# HOW TO COMPLETE THIS TASK:
Quote the listing below word for word, stopping after the line that contains "Computed backbone of".

DATA EXCERPTS below:

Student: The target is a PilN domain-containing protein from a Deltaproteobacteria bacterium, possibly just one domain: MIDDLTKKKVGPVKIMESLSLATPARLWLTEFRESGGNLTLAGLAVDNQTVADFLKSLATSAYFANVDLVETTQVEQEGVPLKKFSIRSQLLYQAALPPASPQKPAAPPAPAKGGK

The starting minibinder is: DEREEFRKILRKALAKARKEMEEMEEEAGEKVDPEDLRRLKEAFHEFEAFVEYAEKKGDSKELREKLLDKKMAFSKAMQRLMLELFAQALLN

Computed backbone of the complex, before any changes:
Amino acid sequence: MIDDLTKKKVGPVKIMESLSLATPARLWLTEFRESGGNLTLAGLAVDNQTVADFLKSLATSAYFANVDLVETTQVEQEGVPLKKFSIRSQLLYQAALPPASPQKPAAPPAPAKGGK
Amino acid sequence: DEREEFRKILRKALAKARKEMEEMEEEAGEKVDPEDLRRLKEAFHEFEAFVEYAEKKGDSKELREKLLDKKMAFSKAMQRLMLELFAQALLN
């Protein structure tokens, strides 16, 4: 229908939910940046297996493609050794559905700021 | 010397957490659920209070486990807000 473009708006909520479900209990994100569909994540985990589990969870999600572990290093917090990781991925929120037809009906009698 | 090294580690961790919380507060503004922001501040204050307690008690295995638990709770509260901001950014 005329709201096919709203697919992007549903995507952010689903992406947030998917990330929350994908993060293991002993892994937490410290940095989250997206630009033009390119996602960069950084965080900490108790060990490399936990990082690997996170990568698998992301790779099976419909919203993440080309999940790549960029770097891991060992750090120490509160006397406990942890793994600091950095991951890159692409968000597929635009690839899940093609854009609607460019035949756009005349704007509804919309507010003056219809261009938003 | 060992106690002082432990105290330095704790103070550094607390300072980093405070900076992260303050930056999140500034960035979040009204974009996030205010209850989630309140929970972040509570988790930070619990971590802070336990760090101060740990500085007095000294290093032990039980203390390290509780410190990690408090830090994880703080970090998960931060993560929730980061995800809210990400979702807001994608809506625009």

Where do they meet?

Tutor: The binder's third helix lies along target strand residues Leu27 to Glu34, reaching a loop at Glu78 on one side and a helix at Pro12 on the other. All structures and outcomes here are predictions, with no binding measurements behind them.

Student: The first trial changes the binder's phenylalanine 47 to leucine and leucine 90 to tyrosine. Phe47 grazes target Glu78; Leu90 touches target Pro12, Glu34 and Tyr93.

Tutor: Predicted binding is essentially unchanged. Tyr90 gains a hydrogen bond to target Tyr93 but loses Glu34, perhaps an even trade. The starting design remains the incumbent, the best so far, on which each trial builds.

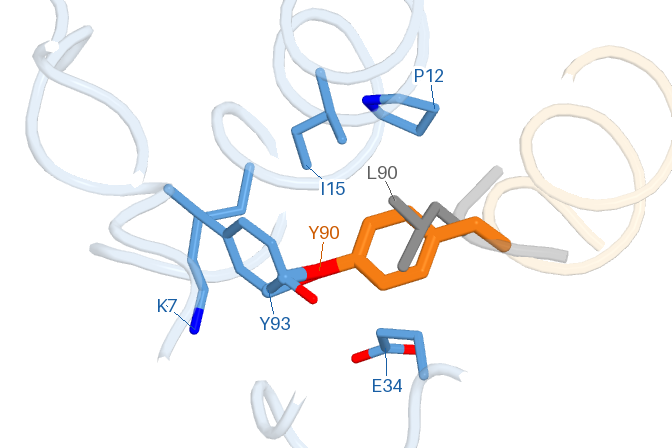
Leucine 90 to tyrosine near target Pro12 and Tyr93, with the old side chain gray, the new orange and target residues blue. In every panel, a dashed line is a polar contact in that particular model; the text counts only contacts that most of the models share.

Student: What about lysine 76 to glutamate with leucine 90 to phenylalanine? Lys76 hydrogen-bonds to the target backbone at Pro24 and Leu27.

End of DATA EXCERPTS.

# RESPONSE AREA:
Student: The target is a PilN domain-containing protein from a Deltaproteobacteria bacterium, possibly just one domain: MIDDLTKKKVGPVKIMESLSLATPARLWLTEFRESGGNLTLAGLAVDNQTVADFLKSLATSAYFANVDLVETTQVEQEGVPLKKFSIRSQLLYQAALPPASPQKPAAPPAPAKGGK

The starting minibinder is: DEREEFRKILRKALAKARKEMEEMEEEAGEKVDPEDLRRLKEAFHEFEAFVEYAEKKGDSKELREKLLDKKMAFSKAMQRLMLELFAQALLN

Computed backbone of the complex, before any changes:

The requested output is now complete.